Stored entries
..............................

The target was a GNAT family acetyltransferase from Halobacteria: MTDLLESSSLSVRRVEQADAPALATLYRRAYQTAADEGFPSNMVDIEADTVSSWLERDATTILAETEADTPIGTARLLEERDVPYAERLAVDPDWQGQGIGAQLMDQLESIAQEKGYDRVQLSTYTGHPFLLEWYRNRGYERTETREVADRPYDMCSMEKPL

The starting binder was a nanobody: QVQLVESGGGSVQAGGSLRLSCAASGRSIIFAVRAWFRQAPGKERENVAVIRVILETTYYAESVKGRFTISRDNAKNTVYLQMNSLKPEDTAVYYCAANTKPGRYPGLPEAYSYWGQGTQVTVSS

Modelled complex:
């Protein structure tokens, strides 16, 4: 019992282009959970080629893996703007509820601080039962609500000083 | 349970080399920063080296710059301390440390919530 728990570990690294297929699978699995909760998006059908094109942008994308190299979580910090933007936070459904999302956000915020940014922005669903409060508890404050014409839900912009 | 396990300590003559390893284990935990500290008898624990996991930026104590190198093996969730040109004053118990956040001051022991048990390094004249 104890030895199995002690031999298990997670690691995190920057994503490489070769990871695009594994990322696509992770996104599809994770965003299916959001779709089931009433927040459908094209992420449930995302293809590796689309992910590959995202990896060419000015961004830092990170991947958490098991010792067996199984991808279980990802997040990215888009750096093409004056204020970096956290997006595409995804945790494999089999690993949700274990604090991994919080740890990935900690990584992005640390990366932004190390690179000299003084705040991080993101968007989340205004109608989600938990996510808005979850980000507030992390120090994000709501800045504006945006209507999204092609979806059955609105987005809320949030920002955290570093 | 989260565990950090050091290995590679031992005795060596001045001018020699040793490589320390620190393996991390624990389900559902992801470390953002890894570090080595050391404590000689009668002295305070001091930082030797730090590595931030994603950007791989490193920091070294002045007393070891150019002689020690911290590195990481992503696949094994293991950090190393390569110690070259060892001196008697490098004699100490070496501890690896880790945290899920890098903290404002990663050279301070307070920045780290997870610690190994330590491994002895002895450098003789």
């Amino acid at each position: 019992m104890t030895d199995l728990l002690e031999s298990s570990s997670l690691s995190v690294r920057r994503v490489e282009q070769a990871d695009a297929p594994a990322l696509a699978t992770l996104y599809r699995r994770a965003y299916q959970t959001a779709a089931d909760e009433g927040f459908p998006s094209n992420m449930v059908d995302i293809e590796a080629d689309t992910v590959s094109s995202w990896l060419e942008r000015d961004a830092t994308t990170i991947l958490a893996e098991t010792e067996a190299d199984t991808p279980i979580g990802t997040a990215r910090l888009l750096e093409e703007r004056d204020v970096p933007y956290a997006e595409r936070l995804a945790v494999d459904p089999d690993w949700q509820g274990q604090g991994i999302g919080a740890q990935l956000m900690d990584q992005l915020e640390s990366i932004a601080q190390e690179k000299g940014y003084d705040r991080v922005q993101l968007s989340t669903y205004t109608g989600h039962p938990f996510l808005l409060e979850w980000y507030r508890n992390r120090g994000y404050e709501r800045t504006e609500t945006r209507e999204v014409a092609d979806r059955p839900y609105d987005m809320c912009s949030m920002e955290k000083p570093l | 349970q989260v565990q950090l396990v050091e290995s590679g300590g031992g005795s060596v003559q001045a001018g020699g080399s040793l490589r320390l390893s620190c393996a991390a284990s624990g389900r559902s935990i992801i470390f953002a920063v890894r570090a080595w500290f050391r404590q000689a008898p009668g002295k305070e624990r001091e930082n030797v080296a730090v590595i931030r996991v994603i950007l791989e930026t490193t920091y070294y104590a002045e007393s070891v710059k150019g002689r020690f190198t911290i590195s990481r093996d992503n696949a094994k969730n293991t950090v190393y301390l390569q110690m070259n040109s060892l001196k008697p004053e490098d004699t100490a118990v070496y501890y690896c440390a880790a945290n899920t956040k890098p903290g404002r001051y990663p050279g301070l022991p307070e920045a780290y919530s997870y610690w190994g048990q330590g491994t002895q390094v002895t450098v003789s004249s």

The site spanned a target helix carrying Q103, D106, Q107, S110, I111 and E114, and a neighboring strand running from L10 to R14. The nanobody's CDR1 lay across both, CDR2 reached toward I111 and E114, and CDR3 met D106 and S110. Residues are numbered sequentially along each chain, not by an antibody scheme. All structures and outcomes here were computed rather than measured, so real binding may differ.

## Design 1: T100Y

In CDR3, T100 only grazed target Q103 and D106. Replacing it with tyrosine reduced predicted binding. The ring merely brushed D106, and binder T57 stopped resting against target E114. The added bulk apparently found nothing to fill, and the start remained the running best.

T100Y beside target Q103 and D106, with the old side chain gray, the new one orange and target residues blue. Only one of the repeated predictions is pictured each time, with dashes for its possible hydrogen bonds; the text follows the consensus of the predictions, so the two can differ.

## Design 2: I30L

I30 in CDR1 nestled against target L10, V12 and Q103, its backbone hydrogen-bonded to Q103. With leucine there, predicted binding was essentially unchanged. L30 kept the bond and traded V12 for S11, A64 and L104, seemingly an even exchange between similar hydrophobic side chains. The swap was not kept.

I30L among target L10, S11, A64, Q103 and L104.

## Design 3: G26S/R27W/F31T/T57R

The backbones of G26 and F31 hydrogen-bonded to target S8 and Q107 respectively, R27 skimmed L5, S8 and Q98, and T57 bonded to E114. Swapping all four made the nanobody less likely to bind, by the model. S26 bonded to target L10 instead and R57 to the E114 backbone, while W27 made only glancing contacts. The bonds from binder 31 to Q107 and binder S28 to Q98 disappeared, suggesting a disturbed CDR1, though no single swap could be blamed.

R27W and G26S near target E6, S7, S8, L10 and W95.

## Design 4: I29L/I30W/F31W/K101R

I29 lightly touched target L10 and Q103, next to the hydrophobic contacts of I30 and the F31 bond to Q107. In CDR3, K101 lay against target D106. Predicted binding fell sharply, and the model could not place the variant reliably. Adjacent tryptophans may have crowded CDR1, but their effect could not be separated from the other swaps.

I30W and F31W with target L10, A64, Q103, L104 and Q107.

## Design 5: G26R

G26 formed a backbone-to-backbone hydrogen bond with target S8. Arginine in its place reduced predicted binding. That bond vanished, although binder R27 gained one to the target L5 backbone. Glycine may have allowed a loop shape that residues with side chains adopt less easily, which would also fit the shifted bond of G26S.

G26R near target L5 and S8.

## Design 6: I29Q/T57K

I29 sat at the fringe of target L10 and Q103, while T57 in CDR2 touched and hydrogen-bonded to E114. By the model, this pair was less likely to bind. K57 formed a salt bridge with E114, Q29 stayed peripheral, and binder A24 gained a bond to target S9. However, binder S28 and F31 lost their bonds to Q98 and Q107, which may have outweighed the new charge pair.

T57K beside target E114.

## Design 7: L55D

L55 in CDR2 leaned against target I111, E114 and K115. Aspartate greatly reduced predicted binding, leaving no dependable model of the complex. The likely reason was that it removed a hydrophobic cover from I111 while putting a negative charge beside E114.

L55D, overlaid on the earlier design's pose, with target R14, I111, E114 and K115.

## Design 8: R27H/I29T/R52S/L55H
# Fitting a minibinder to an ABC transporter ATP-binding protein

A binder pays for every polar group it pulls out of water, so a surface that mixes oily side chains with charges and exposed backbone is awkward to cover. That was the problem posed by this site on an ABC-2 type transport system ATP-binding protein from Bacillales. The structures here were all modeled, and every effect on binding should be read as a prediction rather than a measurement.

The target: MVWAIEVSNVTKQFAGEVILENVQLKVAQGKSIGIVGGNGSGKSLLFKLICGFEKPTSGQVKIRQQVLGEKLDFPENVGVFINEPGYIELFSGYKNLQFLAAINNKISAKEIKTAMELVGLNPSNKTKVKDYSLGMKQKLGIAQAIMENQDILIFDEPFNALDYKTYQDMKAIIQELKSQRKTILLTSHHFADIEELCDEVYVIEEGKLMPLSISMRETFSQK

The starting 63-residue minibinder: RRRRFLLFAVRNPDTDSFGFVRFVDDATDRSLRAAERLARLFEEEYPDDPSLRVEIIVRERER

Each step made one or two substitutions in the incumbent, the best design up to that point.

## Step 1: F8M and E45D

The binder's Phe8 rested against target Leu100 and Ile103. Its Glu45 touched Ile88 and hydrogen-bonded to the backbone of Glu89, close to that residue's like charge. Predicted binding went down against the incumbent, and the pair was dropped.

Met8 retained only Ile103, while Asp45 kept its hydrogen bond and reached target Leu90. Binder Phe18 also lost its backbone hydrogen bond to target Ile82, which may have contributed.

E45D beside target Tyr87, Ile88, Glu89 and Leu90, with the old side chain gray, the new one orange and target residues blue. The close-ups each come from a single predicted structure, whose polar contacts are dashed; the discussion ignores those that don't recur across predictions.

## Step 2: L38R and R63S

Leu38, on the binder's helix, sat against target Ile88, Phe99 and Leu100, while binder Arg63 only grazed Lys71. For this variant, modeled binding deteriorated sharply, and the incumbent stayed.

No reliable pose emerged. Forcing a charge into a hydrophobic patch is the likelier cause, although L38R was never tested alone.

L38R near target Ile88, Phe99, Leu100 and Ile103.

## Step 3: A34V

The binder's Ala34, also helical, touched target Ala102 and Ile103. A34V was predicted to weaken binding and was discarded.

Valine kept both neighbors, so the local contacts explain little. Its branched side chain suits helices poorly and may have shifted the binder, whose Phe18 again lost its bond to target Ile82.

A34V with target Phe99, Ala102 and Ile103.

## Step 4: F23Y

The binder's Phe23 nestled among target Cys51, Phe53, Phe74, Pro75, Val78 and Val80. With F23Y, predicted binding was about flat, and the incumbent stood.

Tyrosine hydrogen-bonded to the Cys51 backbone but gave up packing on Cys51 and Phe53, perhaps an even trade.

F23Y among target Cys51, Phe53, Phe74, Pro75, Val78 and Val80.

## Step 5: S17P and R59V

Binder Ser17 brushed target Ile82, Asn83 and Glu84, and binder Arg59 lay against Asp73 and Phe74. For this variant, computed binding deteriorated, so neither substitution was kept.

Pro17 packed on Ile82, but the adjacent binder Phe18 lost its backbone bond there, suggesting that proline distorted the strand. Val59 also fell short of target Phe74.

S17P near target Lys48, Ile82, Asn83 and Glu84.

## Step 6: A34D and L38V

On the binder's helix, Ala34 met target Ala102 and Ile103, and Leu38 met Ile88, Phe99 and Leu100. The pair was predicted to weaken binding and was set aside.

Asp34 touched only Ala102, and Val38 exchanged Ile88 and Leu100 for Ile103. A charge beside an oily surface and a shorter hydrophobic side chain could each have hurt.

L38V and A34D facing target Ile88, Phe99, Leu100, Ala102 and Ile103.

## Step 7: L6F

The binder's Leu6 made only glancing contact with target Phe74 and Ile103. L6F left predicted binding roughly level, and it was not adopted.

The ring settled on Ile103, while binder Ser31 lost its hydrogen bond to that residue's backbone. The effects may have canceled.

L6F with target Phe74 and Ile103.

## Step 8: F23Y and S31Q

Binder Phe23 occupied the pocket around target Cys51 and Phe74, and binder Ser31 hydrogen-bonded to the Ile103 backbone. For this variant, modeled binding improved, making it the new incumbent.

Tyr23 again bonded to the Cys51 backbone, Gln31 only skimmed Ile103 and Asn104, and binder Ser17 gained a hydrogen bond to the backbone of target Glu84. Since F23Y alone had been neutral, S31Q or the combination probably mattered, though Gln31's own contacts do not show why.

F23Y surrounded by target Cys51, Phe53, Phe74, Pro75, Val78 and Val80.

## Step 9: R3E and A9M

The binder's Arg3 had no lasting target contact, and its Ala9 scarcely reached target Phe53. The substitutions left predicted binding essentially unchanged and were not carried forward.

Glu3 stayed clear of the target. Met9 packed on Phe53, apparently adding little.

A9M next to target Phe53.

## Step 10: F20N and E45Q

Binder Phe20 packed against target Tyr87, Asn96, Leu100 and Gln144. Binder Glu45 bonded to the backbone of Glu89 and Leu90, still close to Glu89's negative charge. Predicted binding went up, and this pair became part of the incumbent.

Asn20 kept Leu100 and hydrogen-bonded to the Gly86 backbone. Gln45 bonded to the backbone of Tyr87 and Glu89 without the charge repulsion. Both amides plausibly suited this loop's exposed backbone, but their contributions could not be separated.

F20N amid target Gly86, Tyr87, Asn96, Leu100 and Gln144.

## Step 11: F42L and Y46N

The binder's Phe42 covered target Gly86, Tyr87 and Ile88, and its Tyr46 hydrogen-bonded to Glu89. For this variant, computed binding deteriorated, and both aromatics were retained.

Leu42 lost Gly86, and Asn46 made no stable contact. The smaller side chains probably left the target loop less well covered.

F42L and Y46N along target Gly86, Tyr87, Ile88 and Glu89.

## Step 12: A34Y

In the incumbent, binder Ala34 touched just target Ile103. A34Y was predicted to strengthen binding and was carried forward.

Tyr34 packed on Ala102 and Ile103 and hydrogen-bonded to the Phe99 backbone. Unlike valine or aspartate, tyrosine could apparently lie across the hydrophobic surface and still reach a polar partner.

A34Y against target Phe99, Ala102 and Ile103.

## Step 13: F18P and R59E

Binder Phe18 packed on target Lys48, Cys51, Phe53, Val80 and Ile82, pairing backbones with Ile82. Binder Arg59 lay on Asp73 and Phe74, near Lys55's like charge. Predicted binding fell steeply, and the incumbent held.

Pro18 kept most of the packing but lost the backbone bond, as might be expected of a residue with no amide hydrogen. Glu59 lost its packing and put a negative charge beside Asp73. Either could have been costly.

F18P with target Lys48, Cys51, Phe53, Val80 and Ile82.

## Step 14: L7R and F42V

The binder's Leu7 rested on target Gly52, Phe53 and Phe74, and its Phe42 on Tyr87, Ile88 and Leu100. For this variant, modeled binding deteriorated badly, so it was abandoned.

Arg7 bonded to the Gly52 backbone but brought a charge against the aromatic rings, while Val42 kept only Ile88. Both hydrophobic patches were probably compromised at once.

..............................

▶ _Task to complete_
From the records above, retype only the lines starting at the line that contains "T57K beside target E114." and ending at the line that contains "A binder pays", both included.

▶ _Your solution_
T57K beside target E114.

## Design 7: L55D

L55 in CDR2 leaned against target I111, E114 and K115. Aspartate greatly reduced predicted binding, leaving no dependable model of the complex. The likely reason was that it removed a hydrophobic cover from I111 while putting a negative charge beside E114.

L55D, overlaid on the earlier design's pose, with target R14, I111, E114 and K115.

## Design 8: R27H/I29T/R52S/L55H
# Fitting a minibinder to an ABC transporter ATP-binding protein

A binder pays for every polar group it pulls out of water, so a surface that mixes oily side chains with charges and exposed backbone is awkward to cover. That was the problem posed by this site on an ABC-2 type transport system ATP-binding protein from Bacillales. The structures here were all modeled, and every effect on binding should be read as a prediction rather than a measurement.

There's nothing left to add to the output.